BEGIN

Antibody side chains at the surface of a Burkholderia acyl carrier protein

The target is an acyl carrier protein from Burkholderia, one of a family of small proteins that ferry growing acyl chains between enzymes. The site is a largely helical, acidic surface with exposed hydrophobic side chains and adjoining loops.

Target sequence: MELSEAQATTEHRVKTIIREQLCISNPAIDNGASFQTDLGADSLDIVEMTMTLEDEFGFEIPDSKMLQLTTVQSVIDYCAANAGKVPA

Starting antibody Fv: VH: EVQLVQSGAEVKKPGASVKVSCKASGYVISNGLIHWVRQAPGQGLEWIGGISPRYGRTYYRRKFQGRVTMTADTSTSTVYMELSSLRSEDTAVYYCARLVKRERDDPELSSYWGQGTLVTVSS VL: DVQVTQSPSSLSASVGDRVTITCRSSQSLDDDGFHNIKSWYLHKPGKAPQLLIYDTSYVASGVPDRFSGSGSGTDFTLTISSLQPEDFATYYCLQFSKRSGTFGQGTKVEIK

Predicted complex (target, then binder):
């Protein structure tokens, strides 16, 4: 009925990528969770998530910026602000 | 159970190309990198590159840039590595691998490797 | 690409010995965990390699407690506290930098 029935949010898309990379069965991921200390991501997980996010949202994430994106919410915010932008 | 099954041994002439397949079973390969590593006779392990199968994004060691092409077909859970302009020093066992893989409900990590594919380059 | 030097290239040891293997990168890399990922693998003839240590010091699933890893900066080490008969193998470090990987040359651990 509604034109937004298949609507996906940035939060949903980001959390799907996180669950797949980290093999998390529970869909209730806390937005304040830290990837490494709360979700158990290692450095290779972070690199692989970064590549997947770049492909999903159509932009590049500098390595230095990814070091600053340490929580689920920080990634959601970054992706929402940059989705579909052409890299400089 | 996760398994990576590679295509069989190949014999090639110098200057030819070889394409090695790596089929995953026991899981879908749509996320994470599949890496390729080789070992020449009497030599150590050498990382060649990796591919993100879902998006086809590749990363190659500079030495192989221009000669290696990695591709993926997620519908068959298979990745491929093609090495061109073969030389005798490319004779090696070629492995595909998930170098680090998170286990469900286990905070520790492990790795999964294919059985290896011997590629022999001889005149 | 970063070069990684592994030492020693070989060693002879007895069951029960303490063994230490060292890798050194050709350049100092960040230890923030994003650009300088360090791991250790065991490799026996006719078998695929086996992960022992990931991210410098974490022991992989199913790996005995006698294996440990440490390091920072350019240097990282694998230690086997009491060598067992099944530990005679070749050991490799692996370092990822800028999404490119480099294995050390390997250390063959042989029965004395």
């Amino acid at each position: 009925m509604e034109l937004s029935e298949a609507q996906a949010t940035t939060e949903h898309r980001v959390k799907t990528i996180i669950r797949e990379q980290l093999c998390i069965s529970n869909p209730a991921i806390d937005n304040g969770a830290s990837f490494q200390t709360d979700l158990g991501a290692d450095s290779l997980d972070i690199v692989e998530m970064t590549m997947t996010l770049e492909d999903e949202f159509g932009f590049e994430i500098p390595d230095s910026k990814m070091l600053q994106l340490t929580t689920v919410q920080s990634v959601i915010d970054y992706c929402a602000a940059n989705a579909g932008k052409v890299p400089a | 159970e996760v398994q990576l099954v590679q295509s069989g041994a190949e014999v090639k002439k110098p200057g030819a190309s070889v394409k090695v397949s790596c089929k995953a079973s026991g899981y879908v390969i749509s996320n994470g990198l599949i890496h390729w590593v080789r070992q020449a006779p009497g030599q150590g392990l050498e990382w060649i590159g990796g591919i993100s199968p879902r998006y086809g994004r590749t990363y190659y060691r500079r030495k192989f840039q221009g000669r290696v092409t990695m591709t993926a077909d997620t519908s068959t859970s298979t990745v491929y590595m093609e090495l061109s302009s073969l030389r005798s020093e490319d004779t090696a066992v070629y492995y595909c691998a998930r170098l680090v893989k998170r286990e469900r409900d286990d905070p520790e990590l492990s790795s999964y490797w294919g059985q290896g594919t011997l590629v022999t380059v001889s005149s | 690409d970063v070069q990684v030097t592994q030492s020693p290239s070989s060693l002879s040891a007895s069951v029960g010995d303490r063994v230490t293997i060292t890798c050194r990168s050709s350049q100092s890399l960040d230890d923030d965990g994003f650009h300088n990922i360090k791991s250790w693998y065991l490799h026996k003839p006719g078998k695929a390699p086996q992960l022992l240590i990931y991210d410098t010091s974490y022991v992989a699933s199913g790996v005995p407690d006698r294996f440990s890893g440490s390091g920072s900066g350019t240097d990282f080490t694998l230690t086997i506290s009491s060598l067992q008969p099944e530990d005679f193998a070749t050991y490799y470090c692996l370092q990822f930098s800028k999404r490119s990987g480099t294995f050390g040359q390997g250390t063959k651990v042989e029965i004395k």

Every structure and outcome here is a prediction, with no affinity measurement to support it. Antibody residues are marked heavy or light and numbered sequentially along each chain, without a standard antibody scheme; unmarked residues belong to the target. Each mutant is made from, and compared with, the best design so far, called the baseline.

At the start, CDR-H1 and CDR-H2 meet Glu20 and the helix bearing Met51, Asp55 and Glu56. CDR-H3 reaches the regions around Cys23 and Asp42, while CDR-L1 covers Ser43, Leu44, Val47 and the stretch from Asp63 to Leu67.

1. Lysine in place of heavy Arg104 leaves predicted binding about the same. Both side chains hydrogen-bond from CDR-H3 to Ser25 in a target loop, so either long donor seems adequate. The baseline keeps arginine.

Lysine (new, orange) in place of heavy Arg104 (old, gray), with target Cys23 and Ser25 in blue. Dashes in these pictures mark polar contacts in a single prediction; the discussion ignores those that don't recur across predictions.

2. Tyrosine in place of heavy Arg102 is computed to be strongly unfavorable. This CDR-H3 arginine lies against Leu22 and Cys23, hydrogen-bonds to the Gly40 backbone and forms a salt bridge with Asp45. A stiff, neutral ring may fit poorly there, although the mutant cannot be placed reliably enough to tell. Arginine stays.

END

◆ ACTIVITY
Using the word "prediction" as the filter, copy each matching line from the material.

◆ ANSWER
Every structure and outcome here is a prediction, with no affinity measurement to support it. Antibody residues are marked heavy or light and numbered sequentially along each chain, without a standard antibody scheme; unmarked residues belong to the target. Each mutant is made from, and compared with, the best design so far, called the baseline.
Lysine (new, orange) in place of heavy Arg104 (old, gray), with target Cys23 and Ser25 in blue. Dashes in these pictures mark polar contacts in a single prediction; the discussion ignores those that don't recur across predictions.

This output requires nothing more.